The trend? AI is no longer an experiment, it’s a strategic tool. But scaling success requires thoughtful integration into biological workflows, not just bigger models.

Platforms are evolving and so are partnership expectations

As AI becomes embedded in discovery workflows, the industry is rethinking what platforms are supposed to do. The most compelling companies at the conference weren’t just offering tools, they were building strategic infrastructure for data R&D.

 A good example is  SynSillico, a DSM spinout that inherits decades of experience in biologics technologies like camelid antibodies. Their platform emphasized not just software, but a structured delivery model: 3, 6, and 12-month milestones leading from candidate generation to validation and scale-up. Their proposition wasn’t just speed, it was value progression, anchored in data insights.

 It reaffirms a shift we’re seeing industry-wide: discovery partners aren’t just looking for flashy AI, they want predictable, repeatable value that grows over time. That’s exactly where Ardigen plays.
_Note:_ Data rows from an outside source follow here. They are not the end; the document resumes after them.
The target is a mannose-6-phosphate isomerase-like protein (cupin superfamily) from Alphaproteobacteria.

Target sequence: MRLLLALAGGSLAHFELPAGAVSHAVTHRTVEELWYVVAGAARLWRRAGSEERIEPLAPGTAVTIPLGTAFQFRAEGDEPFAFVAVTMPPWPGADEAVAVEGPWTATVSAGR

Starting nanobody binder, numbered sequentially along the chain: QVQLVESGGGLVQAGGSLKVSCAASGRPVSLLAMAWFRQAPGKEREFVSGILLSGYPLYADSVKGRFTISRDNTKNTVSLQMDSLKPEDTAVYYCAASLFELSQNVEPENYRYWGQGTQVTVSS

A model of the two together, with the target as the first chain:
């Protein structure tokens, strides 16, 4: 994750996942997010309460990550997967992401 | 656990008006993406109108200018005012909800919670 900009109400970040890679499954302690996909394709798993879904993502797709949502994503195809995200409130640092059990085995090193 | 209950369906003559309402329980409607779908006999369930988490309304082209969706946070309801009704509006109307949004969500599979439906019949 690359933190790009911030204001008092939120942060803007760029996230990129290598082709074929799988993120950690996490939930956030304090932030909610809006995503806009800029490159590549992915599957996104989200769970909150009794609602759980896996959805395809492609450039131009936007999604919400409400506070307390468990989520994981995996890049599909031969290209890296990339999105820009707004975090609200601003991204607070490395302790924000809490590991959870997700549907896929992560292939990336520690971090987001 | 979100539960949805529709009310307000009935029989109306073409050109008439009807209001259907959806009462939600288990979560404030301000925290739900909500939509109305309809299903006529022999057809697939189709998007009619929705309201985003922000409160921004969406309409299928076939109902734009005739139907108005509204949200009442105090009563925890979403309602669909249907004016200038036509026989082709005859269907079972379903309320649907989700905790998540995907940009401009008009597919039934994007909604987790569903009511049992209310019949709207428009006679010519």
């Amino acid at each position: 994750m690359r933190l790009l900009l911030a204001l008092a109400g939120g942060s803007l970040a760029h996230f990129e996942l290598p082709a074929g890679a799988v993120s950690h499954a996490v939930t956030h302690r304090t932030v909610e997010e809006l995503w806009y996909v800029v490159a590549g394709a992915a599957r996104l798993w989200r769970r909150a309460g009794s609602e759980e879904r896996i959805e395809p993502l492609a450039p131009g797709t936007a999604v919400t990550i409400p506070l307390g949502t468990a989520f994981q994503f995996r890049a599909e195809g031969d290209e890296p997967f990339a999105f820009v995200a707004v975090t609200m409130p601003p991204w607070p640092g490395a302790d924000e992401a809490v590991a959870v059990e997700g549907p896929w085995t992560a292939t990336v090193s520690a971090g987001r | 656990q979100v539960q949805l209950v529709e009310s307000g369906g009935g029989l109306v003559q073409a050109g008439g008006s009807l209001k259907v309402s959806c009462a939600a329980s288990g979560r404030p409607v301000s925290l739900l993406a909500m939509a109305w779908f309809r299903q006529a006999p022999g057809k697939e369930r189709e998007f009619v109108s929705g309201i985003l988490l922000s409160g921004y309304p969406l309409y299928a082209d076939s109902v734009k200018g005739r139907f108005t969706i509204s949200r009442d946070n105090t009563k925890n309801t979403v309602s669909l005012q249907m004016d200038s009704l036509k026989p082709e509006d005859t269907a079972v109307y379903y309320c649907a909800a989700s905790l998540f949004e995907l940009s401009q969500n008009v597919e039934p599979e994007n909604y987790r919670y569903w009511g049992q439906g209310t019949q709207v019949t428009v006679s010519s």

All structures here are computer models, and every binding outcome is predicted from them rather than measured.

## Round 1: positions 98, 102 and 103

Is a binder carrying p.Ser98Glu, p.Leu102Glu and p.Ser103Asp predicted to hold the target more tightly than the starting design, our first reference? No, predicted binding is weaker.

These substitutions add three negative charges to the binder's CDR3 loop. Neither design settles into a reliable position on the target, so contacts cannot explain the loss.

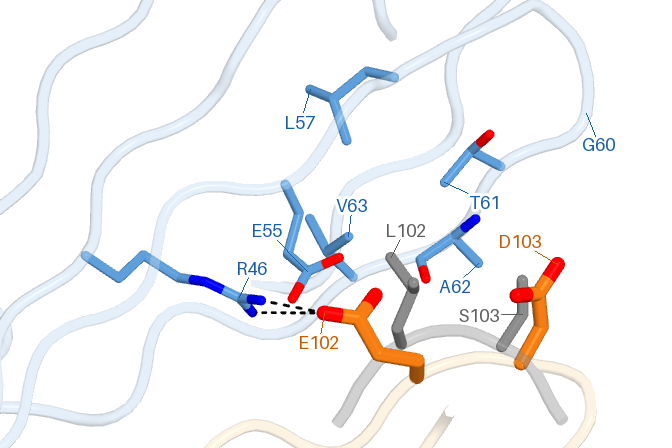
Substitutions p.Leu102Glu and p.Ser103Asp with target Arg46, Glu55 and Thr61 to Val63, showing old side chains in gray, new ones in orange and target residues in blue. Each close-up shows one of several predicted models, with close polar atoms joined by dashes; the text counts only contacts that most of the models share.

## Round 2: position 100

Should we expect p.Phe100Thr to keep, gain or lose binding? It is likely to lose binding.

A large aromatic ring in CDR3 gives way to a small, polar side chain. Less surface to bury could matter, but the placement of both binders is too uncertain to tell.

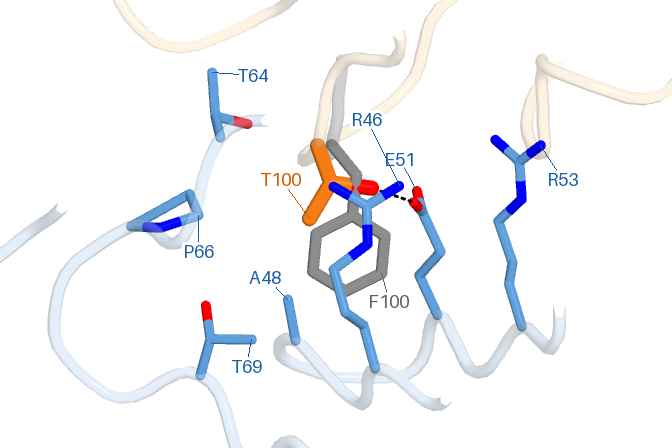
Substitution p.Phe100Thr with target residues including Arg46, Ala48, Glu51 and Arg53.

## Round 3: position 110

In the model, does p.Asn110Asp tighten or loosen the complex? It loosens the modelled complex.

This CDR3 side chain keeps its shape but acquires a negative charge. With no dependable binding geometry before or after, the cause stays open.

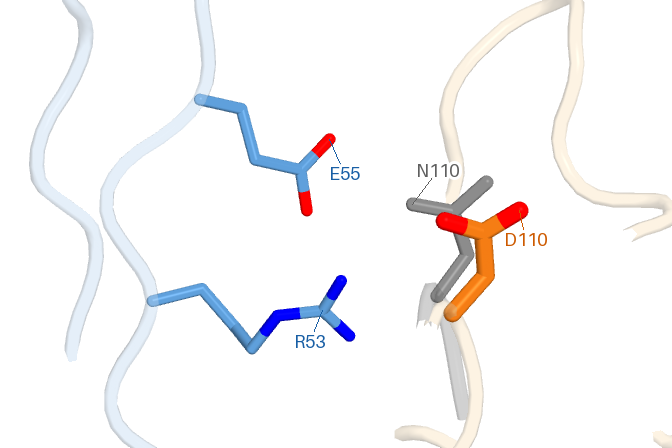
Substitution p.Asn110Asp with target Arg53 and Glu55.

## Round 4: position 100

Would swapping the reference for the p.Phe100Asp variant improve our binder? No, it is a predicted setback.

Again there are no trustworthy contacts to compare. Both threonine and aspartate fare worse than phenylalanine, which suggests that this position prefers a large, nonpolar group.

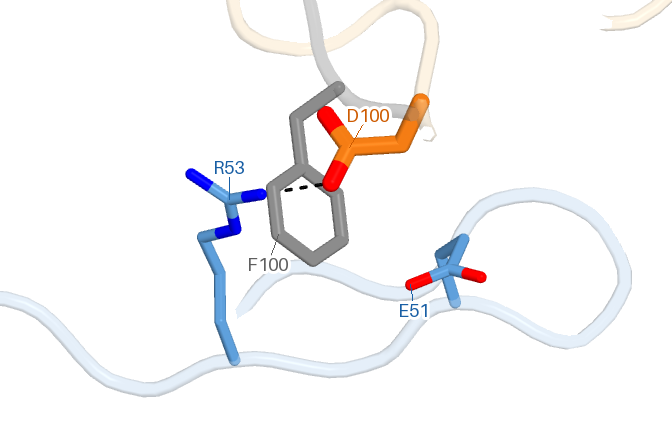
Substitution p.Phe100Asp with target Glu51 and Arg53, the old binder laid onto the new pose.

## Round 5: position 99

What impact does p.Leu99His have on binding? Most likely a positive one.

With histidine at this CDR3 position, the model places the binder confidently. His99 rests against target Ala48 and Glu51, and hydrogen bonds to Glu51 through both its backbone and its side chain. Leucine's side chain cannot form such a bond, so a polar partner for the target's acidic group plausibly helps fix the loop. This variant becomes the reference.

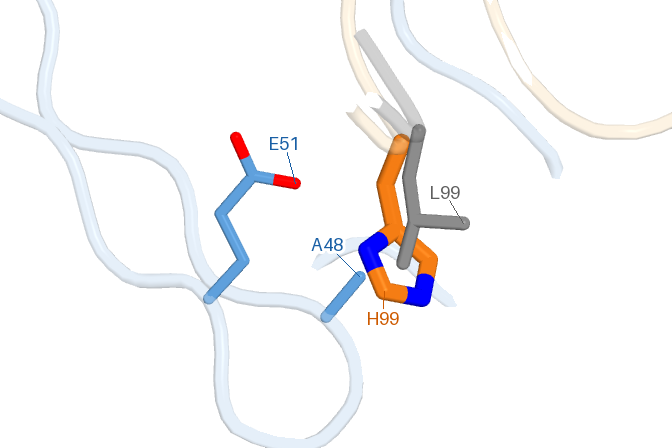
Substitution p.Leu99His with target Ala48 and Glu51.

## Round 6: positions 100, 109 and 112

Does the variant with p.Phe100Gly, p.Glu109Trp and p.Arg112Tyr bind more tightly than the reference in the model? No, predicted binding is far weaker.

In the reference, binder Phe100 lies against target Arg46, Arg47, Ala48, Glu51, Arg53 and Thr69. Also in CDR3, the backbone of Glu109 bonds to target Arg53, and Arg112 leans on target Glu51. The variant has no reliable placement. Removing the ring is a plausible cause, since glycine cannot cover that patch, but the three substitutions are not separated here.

sinsilico represent presenting innobodies technology

Element biosciences & the ‘Too Good To Be True’ device

Element Biosciences drew significant attention with a showcase of their device that promise high temporal resolution, 45-minute sample preparation, and 24-hour turnaround. It clearly reflects the growing demand for integrated, multimodal platforms that go beyond traditional assay capabilities. While some attendees (ourselves included) viewed it with cautious curiosity, it was a clear discussion starter as their booth was really crowded just after the session.

Connecting the discovery pipeline

One recent merger that drew attention at the event was Certara’s acquisition of Chemaxon that were present together. It was not just for the deal itself, but for what it signals.
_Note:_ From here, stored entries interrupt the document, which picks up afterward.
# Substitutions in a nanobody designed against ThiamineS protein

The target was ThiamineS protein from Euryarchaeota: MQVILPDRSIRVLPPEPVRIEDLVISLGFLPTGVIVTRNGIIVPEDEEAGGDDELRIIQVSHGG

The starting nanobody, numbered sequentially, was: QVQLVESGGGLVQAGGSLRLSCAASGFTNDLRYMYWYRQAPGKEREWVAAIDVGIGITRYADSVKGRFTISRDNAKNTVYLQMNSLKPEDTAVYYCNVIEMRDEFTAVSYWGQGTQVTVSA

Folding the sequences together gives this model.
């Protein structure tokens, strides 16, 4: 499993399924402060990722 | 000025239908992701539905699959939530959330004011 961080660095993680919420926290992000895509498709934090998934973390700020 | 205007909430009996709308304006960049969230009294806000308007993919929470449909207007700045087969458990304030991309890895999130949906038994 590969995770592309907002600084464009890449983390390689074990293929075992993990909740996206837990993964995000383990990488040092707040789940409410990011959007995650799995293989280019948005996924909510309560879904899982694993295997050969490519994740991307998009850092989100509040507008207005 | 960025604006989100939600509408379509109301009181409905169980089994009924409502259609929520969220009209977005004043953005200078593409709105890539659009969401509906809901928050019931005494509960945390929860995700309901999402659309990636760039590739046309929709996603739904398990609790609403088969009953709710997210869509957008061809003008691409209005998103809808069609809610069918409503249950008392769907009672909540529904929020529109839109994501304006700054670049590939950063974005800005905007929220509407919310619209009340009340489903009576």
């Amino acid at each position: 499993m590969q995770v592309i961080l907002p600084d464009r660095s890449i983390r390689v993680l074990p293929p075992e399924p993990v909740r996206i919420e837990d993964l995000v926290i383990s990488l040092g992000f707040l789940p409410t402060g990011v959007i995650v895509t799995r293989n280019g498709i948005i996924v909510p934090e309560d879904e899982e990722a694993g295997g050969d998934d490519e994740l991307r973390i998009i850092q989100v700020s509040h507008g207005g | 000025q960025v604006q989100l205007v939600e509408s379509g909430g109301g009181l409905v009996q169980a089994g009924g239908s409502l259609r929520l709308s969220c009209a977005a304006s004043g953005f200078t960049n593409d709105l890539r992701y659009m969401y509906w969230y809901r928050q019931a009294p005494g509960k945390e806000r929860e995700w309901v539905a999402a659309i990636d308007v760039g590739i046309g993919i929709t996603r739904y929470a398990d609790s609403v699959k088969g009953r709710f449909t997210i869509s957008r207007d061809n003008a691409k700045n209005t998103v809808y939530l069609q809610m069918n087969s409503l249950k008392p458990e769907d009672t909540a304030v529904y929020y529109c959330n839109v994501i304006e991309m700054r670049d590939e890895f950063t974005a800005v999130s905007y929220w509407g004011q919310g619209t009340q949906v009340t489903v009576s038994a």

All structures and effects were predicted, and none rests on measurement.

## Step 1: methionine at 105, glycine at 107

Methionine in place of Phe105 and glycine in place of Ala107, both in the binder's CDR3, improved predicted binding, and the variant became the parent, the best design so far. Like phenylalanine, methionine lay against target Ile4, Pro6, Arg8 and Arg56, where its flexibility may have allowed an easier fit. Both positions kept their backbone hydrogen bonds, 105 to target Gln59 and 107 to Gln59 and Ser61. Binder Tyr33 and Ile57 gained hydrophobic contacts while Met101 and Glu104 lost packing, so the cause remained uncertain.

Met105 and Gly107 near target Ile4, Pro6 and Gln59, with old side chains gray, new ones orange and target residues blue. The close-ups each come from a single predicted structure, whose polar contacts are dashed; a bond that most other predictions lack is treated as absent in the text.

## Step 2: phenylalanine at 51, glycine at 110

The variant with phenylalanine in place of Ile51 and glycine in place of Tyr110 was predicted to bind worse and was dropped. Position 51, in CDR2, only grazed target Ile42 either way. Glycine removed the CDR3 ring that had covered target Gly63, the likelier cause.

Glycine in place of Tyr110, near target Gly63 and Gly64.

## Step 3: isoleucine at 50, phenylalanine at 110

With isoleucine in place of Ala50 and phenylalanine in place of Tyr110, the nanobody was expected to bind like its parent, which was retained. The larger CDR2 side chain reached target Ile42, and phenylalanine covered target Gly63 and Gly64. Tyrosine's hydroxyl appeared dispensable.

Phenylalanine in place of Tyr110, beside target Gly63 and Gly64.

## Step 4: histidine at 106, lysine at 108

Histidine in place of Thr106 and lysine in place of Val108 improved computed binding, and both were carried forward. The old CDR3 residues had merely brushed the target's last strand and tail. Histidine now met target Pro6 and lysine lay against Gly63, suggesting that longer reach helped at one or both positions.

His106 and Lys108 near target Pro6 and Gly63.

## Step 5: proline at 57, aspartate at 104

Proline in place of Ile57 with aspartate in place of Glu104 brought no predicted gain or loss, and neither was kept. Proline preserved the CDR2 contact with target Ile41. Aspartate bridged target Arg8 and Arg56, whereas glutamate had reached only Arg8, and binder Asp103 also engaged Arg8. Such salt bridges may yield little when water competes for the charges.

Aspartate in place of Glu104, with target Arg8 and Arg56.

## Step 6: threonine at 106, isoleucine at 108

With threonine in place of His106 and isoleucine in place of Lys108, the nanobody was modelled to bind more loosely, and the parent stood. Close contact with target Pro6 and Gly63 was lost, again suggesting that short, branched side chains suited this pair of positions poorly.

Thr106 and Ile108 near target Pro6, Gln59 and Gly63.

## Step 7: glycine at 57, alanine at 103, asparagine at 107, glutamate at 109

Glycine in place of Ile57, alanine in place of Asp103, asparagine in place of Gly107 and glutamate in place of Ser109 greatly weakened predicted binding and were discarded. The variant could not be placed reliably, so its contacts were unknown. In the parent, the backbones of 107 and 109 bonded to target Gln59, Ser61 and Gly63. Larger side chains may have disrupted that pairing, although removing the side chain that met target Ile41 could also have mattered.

  • Chemaxon brings expertise in early-stage discovery: compound design, ELNs, data workflows.
  • Certara, known for its QSP modeling and translational services, owns the later-stage pharmacological intelligence layer.

What they’re building together is more than a platform. It’s a continuum , a connected pipeline from molecule ideation to clinical modeling, delivered through a blend of software and services.

This hybrid approach echoes a question many at the conference were asking : What does an end-to-end, AI-enabled discovery experience really look like?

For us at Ardigen, it reinforced something we’ve long believed: future-ready R&D doesn’t hinge on monoliths. It’s about modular capabilities, strong integration points, and teams who can move fluidly between data, models, and biology. Whether it’s in biologics, small molecules, or phenotypic screening, that’s the model we’re helping build.

What this all means for the future of drug discovery

If one theme unified Discovery & Development Europe 2025, it was this: drug discovery is no longer just a scientific problem it’s a data and infrastructure challenge.

From AI models simulating perturbations, to real-time BI dashboards for stakeholders, to the merging of early and late discovery pipelines, the field is clearly re-architecting itself around data, speed, and integration.

Yet amid all the platforms and promises, one truth is fundamental: value doesn’t come from automation alone, it comes from insight. Insight that’s trustworthy, context-aware, and connected to experimental outcomes.

That’s exactly where Ardigen operates.

We’re building the connective tissue between biology and computation , not with buzzwords, but with scientifically grounded AI that helps researchers design, interpret, and accelerate discovery itself.